Stocks: Looking at the table, there has been a noticeable lack of successful fundraising for Europe. It’s funny when you think that most of the distress in the world’s markets is in Europe, which should mean lots of opportunities, but investors are still very cautious. 

Jenkin: The US is looking at volatility. If they felt there was some sort of bottom reached, things might be better, but every day or week there is some kind of currency or bond issue in Europe. That is the problem.

Stocks: By the time it has stabilised, don’t you think it might be too late to invest?

Jenkin: That’s why local players recognise there is an opportunity today.


London versus the rest
Frogmore’s Jenkin sees significant ‘arbitrage’ opportunities in the UK ex-London, but his view was not shared by Tishman Speyer’s Stocks, who feels the regional occupational situation does not support the prime-secondary gap thesis

Jenkin: I think London has opportunity, but I also think you have to ask where the value is now. We’ve always looked around the UK for significant arbitrage opportunity to create value or produce reasonably attractive returns, and there’s a fascinating graph produced by CBRE (see below) that shows the correlation between prime and secondary yields. If you go back to 2000, there’s probably a 150 basis points correlation between the two. Then, go forward to the global financial crisis and that explodes. Now, we’re looking at 400 basis points difference. In the last six to nine months, we’ve seen another big change in the pricing of secondary or regional properties, and I don’t think you can ignore that.

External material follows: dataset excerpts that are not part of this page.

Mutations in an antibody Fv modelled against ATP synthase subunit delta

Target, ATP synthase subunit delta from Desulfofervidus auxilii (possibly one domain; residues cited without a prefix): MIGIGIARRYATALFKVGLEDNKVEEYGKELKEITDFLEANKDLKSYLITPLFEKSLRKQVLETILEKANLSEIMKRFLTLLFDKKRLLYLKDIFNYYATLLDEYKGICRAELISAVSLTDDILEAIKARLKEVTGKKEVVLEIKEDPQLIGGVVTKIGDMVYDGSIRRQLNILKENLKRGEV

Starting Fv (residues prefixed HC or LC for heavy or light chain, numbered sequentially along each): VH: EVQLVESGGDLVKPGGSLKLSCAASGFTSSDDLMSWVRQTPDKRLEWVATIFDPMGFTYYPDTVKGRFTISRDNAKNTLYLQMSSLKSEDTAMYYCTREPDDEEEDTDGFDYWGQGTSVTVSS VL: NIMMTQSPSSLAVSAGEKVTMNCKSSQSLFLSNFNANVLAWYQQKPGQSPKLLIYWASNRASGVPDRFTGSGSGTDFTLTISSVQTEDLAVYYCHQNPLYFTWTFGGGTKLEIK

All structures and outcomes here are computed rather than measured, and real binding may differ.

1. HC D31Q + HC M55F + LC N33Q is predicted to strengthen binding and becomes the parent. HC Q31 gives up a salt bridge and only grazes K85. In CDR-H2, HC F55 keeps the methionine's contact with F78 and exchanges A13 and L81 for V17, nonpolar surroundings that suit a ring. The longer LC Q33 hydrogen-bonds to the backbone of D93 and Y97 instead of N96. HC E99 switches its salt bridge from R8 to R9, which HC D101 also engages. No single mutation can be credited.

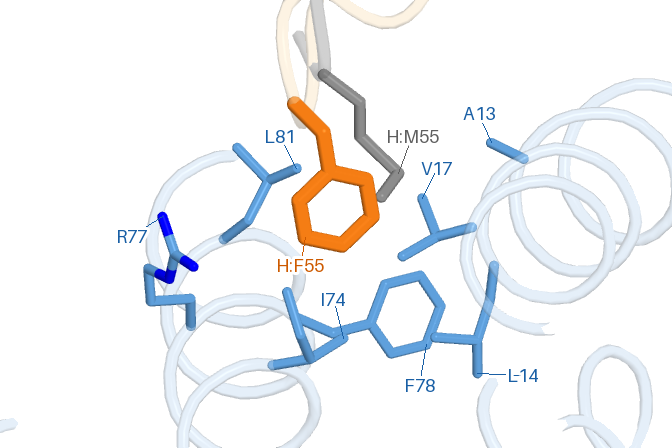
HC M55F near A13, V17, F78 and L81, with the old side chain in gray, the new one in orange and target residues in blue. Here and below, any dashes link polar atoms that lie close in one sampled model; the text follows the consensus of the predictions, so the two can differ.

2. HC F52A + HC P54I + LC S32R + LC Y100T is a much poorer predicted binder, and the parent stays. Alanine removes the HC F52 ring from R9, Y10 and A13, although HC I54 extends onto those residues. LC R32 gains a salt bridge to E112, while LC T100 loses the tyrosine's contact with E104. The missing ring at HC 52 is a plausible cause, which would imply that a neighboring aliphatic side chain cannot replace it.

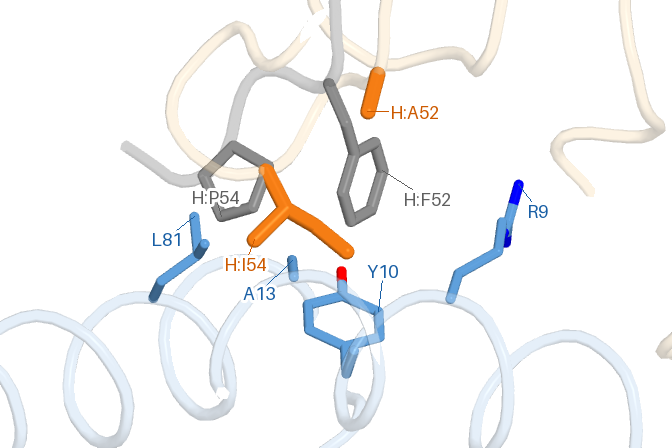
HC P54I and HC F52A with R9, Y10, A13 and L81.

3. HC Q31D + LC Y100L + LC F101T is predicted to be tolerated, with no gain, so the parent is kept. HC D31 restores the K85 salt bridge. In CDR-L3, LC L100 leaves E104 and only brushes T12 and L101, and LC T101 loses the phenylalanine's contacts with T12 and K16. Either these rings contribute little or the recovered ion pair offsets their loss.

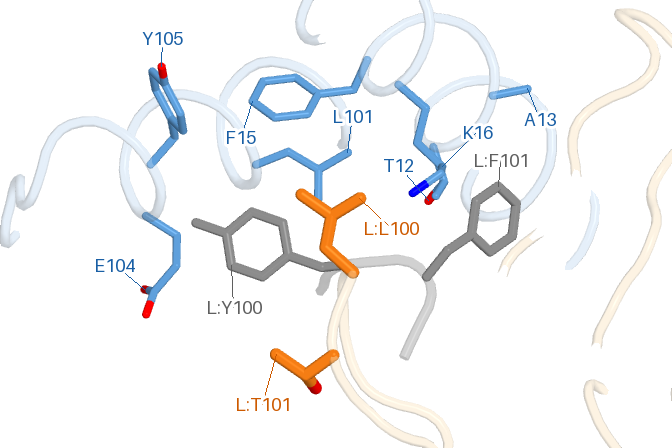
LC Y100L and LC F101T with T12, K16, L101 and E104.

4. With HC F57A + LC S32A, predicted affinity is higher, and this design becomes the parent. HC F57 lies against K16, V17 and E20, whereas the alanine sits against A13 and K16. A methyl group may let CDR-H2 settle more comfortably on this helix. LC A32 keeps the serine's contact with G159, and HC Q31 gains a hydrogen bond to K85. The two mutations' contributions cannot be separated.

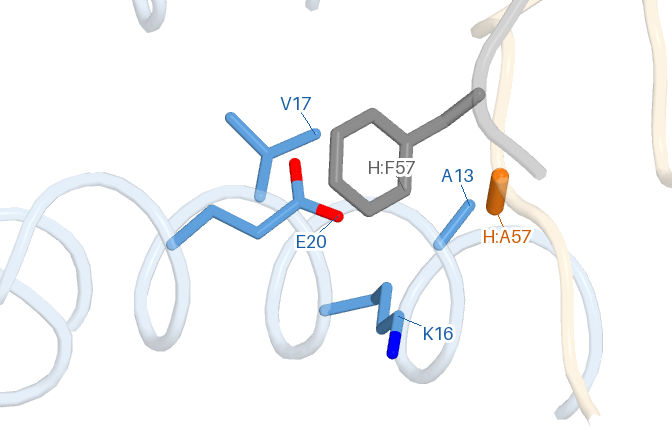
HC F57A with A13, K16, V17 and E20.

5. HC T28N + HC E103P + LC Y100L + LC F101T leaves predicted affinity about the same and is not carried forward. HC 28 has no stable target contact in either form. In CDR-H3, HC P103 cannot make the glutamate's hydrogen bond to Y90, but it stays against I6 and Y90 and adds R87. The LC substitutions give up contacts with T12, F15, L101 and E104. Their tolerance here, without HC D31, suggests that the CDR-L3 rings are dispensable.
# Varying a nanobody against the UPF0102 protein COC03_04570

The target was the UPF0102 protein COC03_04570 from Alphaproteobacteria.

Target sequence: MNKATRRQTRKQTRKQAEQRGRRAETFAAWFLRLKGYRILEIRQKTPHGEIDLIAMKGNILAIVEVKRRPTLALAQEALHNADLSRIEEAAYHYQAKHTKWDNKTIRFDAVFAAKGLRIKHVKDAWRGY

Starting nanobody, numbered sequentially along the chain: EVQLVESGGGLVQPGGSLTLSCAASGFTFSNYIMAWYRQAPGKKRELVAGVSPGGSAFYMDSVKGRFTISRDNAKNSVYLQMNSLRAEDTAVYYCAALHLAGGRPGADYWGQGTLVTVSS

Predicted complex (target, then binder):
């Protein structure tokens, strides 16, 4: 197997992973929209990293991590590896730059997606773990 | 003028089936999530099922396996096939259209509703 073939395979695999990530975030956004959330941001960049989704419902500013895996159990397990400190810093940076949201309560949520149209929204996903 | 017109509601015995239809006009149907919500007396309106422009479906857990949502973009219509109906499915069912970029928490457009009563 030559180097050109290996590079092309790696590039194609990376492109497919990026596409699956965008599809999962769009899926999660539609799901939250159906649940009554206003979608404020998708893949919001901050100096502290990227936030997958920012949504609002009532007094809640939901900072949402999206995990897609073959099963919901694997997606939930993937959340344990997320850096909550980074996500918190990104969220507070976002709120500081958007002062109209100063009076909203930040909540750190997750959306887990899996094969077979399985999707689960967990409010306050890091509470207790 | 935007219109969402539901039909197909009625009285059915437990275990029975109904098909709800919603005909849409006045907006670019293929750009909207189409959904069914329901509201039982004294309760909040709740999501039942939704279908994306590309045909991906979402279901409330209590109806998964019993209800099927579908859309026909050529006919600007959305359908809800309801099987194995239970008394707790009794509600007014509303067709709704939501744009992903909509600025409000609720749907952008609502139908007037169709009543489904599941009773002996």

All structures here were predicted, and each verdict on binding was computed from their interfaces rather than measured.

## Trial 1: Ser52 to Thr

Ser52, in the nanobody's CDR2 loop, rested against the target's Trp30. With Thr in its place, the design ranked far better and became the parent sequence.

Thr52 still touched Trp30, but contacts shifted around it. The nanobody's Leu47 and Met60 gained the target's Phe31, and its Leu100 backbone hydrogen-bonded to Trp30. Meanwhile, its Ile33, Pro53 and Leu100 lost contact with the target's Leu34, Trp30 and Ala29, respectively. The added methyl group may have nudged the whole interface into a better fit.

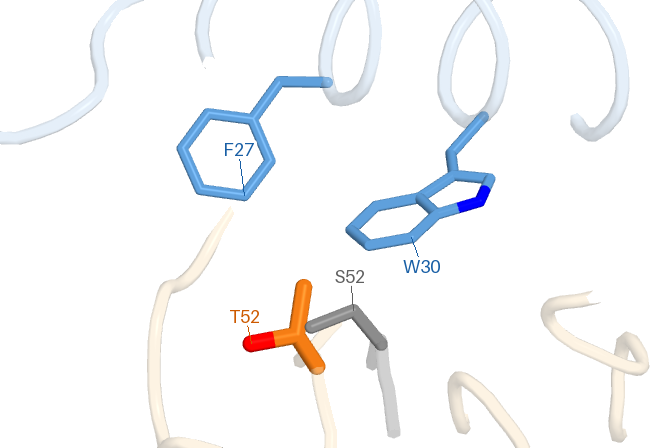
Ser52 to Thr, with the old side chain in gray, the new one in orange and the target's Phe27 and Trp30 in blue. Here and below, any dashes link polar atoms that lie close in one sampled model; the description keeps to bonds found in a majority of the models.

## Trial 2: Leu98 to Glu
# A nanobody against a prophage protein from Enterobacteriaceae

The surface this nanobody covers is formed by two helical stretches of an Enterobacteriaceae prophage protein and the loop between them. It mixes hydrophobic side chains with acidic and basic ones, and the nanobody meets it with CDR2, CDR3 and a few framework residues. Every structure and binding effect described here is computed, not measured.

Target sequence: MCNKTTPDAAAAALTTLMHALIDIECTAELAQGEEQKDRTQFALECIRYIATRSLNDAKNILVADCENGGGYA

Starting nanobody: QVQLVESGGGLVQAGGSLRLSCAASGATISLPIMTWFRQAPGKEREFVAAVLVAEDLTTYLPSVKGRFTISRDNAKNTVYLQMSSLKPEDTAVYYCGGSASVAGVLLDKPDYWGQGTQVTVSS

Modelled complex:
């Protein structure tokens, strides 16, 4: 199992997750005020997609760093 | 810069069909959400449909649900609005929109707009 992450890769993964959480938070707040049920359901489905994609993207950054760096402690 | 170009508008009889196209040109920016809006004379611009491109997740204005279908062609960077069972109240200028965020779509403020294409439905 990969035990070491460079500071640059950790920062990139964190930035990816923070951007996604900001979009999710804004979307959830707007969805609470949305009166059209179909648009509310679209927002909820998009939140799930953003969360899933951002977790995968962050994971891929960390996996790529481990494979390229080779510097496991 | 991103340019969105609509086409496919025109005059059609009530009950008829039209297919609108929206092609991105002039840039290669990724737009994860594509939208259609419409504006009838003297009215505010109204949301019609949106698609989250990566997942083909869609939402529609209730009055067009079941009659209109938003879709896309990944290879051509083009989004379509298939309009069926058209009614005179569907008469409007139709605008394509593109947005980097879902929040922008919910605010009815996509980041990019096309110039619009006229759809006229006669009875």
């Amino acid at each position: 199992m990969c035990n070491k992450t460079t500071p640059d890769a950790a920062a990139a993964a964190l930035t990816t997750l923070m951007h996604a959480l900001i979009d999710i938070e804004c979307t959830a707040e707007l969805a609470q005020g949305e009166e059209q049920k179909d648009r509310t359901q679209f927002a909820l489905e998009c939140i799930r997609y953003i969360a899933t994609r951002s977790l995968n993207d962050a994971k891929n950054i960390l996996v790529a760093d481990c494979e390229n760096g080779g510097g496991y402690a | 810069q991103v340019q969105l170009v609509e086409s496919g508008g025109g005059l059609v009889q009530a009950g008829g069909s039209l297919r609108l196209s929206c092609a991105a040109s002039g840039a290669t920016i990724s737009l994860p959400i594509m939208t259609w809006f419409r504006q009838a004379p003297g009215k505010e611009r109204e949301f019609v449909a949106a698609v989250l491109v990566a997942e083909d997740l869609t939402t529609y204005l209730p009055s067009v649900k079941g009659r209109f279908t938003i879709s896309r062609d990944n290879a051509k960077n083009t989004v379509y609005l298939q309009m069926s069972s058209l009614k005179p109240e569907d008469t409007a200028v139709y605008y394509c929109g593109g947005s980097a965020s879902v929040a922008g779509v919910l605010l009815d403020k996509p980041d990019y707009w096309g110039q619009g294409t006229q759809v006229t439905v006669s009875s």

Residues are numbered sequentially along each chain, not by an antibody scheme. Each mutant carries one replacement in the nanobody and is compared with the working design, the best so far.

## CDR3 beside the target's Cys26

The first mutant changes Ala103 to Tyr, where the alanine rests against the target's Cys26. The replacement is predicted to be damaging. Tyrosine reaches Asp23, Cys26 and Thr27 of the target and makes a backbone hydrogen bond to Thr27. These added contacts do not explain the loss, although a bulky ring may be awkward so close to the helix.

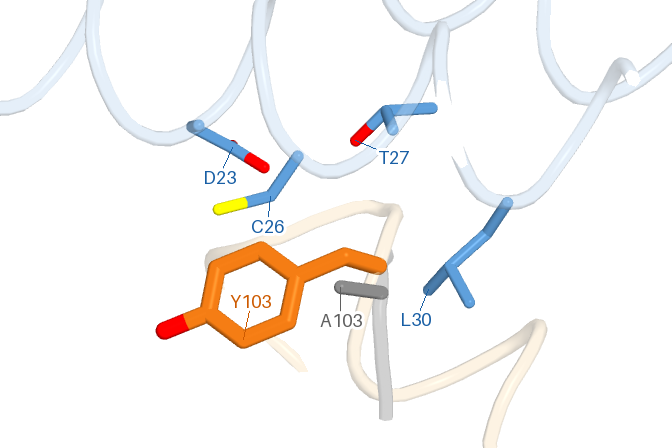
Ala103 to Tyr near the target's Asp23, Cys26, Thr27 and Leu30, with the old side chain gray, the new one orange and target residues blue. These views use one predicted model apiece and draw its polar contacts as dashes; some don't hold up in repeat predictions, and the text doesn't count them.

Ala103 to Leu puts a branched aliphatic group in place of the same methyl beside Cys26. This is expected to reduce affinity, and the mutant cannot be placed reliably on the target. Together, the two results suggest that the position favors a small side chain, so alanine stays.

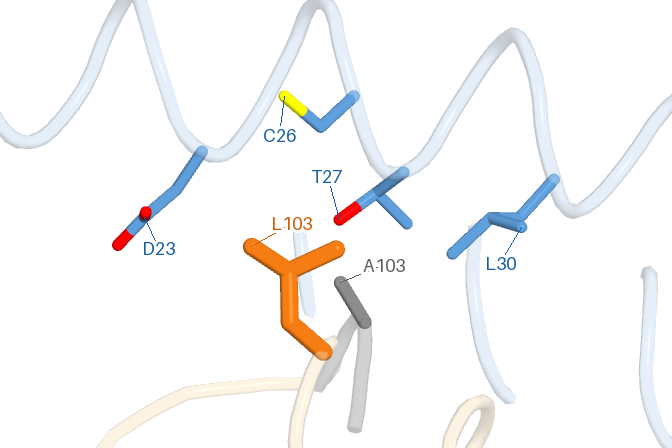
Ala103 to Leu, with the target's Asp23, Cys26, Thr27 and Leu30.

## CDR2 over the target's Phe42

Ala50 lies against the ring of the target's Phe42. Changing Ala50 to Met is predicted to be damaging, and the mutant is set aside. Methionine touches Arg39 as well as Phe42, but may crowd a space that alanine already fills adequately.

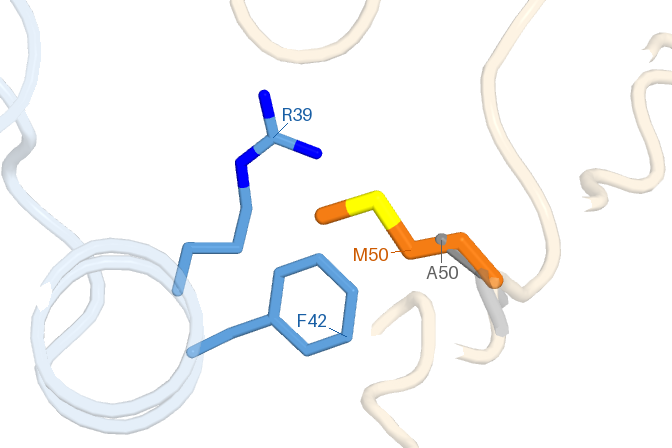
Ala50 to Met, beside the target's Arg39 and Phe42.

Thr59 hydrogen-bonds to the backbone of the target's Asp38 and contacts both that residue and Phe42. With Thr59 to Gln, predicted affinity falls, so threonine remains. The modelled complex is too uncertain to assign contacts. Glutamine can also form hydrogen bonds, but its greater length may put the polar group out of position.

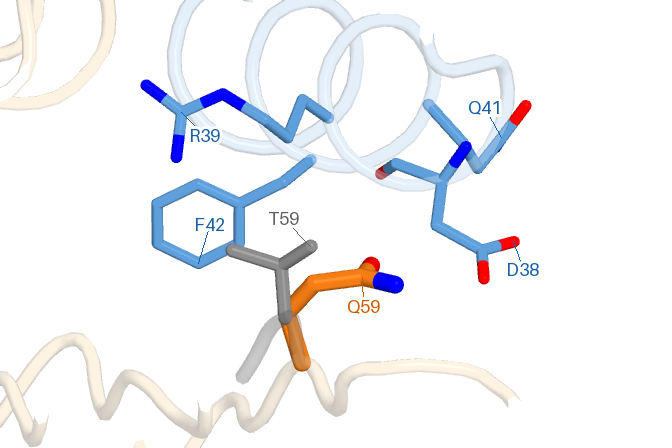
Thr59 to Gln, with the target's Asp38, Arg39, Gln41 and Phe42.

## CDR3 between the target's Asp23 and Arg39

Stocks: I have to disagree. I can sense an increasing interest in the regions, but I don’t think the occupational market yet supports buying into the secondary gap you touched upon. London is growing and its GDP is strong – that has been well documented. While rents are flat today, there isn’t any new development finance available and therefore we see 2014/2015 rents growing again. While I agree that prime yields have moved too far from their long-term average – by about 75 basis points – I’d prefer to focus on secondary assets in and around London than in the regions.